Schrecklich nette Familie Zwei Frauen sollen Kim Jong Nam mit Giftpfeilen ermordet haben

AUS SEOUL FABIAN KRETSCHMER

Der Bericht des südkoreanischen Fernsehsenders TV Chosun klingt wie ein James-Bond-Clip: Am Montagmorgen sollen zwei Frauen am Flughafen der malaysischen Hauptstadt Kuala Lumpur einen 45-jährigen Nordkoreaner mit Giftpfeilen beschossen haben, ehe sie in einem Taxi flüchteten. Während Details noch nicht zweifelsfrei bestätigt sind, steht mittlerweile fest: Das Opfer ist Kim Jong Nam, älterer Halbbruder von Nordkoreas Diktator Kim Jong Un.

„Seine Hinrichtung kommt überraschend. Abgeschnitten von der Führung in Pjöngjang, galt Kim Jong Nam schließlich nicht als Bedrohung für das Regime“, sagt der Nordkorea-Experte Benjamin R. Young, der gerade in Seoul forscht.

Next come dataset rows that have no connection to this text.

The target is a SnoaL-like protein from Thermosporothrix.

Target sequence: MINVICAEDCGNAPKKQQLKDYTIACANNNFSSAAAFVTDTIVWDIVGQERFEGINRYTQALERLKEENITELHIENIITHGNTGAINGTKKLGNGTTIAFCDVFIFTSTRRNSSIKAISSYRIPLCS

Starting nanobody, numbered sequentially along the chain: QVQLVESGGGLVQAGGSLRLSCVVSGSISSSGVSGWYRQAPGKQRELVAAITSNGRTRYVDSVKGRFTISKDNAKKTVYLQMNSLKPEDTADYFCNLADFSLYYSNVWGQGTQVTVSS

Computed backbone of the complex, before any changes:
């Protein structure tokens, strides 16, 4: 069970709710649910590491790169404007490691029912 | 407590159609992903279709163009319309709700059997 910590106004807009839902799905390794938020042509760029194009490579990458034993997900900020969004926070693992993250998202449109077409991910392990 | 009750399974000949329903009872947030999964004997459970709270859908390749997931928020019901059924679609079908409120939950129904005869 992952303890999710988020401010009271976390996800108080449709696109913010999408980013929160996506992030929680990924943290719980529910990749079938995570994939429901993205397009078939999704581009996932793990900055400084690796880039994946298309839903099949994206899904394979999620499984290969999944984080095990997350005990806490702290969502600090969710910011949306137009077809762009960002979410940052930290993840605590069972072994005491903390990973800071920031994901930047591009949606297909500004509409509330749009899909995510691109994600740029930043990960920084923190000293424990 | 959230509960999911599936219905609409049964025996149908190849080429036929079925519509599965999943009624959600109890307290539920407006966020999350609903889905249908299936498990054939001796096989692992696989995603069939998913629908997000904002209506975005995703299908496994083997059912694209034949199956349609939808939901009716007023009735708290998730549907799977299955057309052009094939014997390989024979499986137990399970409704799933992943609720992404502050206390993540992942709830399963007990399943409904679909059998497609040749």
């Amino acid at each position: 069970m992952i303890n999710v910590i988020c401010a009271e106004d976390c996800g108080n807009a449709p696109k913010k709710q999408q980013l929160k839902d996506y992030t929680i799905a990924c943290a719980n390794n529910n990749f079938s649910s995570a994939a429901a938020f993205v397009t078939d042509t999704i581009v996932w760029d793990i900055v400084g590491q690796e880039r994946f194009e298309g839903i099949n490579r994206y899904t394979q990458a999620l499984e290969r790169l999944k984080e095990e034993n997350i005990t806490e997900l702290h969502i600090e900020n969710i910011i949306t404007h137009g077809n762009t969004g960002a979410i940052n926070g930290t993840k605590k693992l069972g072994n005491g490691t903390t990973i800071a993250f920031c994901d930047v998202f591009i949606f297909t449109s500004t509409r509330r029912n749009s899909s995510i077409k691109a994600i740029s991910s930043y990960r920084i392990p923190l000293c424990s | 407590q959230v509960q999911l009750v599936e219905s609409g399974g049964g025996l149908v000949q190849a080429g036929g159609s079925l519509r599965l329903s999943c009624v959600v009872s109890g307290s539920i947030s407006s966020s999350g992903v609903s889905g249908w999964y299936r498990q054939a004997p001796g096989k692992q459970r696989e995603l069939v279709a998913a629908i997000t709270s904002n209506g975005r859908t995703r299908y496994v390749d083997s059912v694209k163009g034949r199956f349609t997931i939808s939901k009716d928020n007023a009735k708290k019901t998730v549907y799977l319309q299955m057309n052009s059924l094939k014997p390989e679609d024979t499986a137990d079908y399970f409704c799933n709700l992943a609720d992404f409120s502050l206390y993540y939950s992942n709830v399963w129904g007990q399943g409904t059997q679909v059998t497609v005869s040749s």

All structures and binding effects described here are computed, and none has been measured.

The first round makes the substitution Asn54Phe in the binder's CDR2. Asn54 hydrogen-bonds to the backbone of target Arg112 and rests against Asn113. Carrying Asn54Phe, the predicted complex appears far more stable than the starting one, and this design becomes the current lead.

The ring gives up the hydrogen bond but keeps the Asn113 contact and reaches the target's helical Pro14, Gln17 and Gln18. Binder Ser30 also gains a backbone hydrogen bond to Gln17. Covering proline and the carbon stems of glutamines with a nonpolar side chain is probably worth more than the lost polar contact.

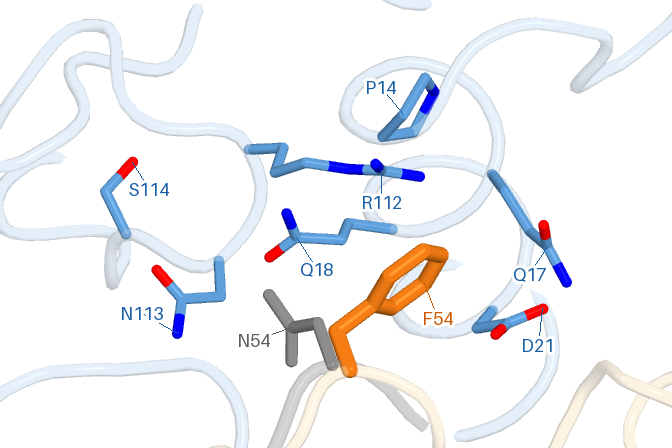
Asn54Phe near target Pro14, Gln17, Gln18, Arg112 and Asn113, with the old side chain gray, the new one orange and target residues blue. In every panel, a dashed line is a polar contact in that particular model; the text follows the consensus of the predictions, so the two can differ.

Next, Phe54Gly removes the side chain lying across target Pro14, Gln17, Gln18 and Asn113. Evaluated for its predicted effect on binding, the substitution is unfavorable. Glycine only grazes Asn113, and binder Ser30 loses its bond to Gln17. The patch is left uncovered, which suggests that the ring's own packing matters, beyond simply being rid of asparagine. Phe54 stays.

Doch deutet die Tötung auf innere Unruhe im Führungszirkel in Pjöngjang. Schon am 3. Februar wurde der nordkoreanische Minister für Staatssicherheit, der als rechte Hand Kim Jong Uns gilt, wegen angeblicher Korruption entlassen.

Kim Jong Nam war der konfuzianischen Tradition entsprechend als ältester Sohn des Machthabers Kim Jong Il lange als dessen Thronfolger gehandelt worden. Bis er das Regime mit einem Fauxpas ins Lächerliche zog: 2001 wurde Kim Jong Nam dabei erwischt, wie er mit einem gefälschten Reisepass der Dominikanischen Republik in Tokio einreisen wollte. Der Grund: ein Familienausflug ins japanische Disneyland. Seitdem hat er sich mit seiner Familie überworfen und ein – von der chinesischen Regierung überwachtes – Exilleben in Saus und Braus geführt. Sein Hauptsitz soll Macau gewesen sein, wo er in Nachtclubs und Casinos verkehrte.

Weniger bekannt ist, dass sich Jong Nam auch öffentlich gegen Nordkoreas Regime äußerte. Die Erbmonarchie bezeichnete er als „großen Witz“, er sprach sich für eine wirtschaftliche Öffnung des Landes aus und prognostizierte, dass Nordkorea unter der Führung seines Bruder Kim Jong Un nicht lange überleben werde. Sein Sohn, der auf einer bosnischen Schule in Mostar unterrichtet wurde, ging gar noch einen Schritt weiter: Gegenüber einem finnischen TV-Sender prangerte er die Menschenrechtsverletzungen in Nordkorea an und sprach sich für eine Wiedervereinigung mit dem Süden aus.